Terrible Gig

Update: Hello to anyone who has found their way to this page from the Queenzone forum. Sorry if my review upsets you, but it’s just my honest recollections of gig that I didn’t enjoy.

As I say below, I’m sure that these problems have all been fixed up in the DVD release, so there’s no point looking for them there.


It seems that Queen have released a “new” live CD and DVD called Queen on Fire. It’s not really new as it’s a recording of a 1982 concert at the Milton Keynes Bowl.

I’ve only ever seen Queen live once. And it was at this concert. I’m sure I’d already made up my mind that I didn’t like Queen much so I don’t really know what I was doing there but anyway this was the day that I became certain that I had no future as a Queen fan.

They were terrible. It was the Hot Spaces tour.
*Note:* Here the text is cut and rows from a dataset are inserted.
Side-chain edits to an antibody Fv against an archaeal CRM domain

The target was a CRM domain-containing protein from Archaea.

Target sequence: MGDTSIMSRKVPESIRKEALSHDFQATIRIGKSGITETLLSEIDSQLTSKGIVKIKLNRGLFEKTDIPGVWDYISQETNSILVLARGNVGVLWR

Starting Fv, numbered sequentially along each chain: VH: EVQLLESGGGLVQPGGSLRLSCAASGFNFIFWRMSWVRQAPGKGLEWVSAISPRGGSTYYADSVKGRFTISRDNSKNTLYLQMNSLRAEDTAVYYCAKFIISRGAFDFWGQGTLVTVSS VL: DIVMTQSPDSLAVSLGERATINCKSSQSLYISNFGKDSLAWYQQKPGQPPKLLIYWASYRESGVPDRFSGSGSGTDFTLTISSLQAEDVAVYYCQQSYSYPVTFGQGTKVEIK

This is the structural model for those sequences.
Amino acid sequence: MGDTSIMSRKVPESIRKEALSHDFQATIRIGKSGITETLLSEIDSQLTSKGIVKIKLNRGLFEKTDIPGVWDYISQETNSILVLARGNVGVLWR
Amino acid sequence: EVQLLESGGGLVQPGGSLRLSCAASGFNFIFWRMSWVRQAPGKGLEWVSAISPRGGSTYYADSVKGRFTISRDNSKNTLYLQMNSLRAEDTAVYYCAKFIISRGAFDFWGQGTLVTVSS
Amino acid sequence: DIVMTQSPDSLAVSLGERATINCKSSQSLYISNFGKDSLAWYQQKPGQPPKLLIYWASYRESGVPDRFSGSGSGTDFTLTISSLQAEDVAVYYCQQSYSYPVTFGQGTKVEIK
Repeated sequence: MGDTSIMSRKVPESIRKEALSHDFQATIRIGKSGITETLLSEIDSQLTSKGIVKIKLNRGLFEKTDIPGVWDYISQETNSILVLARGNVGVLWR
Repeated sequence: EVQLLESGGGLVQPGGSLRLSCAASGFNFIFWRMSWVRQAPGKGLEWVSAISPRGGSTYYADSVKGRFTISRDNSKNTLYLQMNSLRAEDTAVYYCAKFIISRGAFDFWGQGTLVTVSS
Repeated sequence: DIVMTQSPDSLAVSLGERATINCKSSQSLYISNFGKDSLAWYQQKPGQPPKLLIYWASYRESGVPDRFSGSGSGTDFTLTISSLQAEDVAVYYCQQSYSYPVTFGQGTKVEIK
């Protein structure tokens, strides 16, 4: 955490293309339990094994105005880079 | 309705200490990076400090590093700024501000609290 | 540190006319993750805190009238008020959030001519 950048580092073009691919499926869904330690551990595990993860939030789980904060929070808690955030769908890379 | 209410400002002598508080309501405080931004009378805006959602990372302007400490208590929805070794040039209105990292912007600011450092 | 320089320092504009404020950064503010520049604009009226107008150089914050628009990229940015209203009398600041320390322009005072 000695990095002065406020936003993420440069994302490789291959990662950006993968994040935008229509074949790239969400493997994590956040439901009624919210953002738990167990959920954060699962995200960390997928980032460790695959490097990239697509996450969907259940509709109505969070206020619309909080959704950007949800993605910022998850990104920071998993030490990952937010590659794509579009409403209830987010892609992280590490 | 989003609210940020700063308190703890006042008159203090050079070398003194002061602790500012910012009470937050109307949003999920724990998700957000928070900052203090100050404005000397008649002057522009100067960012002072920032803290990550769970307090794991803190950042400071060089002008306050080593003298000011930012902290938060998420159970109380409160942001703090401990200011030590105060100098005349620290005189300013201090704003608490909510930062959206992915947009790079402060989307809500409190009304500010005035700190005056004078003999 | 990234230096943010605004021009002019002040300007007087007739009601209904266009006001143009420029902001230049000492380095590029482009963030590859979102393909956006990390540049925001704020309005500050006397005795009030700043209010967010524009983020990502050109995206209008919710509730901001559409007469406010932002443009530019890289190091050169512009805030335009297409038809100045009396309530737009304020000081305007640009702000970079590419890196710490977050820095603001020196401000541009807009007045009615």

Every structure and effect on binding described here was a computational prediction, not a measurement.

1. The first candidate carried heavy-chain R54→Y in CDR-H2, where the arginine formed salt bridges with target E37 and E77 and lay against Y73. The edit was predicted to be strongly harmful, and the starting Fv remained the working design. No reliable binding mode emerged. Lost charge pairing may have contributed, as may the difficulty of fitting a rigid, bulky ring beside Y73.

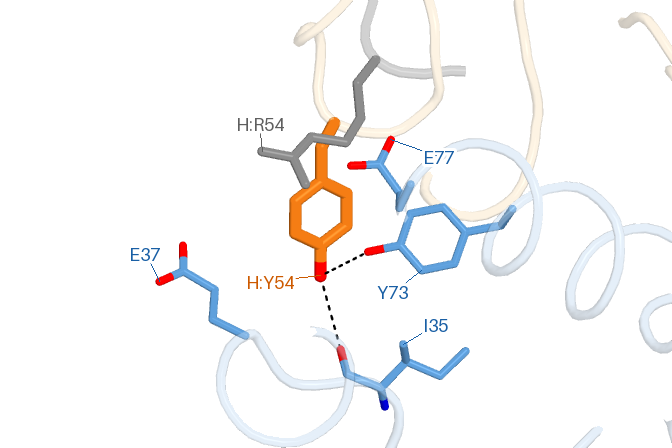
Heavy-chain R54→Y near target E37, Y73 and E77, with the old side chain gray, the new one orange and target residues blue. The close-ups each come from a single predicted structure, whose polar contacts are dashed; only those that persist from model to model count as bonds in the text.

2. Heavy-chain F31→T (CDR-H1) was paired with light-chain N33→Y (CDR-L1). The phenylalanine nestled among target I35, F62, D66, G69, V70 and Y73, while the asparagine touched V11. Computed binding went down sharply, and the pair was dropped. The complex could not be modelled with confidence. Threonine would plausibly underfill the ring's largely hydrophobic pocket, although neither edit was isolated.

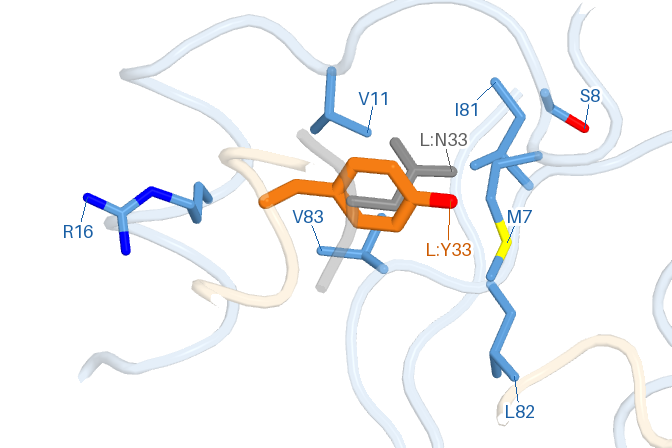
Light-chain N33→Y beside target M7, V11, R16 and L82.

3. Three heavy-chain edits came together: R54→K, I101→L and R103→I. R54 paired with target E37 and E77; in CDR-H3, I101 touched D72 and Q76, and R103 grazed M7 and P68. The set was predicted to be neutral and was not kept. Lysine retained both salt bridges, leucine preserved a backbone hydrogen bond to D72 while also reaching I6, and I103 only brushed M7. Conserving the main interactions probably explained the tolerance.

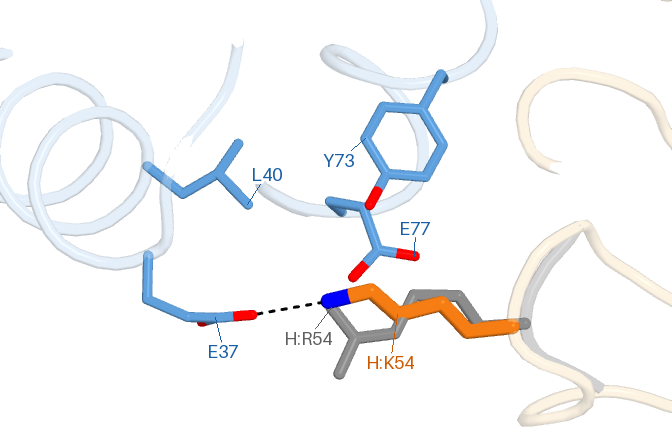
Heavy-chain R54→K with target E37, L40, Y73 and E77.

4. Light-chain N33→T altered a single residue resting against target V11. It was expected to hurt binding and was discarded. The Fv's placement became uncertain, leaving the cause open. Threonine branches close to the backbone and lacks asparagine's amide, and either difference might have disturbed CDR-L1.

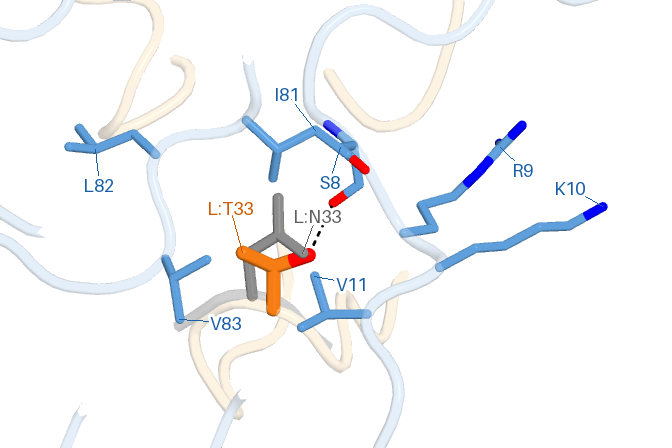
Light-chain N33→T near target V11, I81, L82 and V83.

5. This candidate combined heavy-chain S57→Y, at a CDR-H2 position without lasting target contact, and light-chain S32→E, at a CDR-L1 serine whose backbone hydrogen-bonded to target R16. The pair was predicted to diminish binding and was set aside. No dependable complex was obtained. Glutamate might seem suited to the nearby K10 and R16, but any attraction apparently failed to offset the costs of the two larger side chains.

And you’d have to go a long way to find a Queen fan that didn’t think that was their worst album by some considerable distance. And the show was full of songs from it.

Three things stand out in my memory.

  • Brian May played the guitar solo from “Brighton Rock”. They didn’t do the whole song, just the guitar solo. And he running all over over scaffolding around the stage. Until his guitar lead feel out and he went silent. A sheepish roadie scurried after him and plugged him in again and he carried on. But the moment was lost.
  • Queen never played the whole of “Bohemian Rhapsody” live. They always left the operatic section to tapes and videos. You’d think that after doing it for five years they would have got the timing pretty well sorted. But on that night they screwed it up massively. They came back in just a split second too late and it sounded terrible.
  • One of the singles from Hot Spaces was “Under Pressure”. So they were pretty much expected to do it live. But trying to do it without David Bowie was always going to be a challenge. Unfortunately they went ahead and did it anyway. Disasterously. That may well be the single biggest reason why I now hate listening to Queen.

I’m sure that all of these fluffs will have been patched up on this new release. And I’m sure that the Queen fans will love it. But it can only remind me of one of the worst gigs I’ve ever seen.

3 comments

  1. I never got to see Queen live, though often I wished I’d been able to see them in the 70s. To my ears they lost something special when they entered the 80s. I watched a documentary last night, and Paul Gambaccini commented how Freddie was getting into the New York gay scene during the writing on Hot Spaces. The sales of the album in the US took their toll, and the dalliance into solo projects didn’t do much better either.In all the live concert TV broadcasts I’ve seen of the 80s gigs, the band always managed to hint at the greatness they once had, but only just managed to be above a pastiche of themselves. Innuendo was a fine comeback for the band, and only served to show what they should have been during the 80s. It was a shame it had to be a swansong album.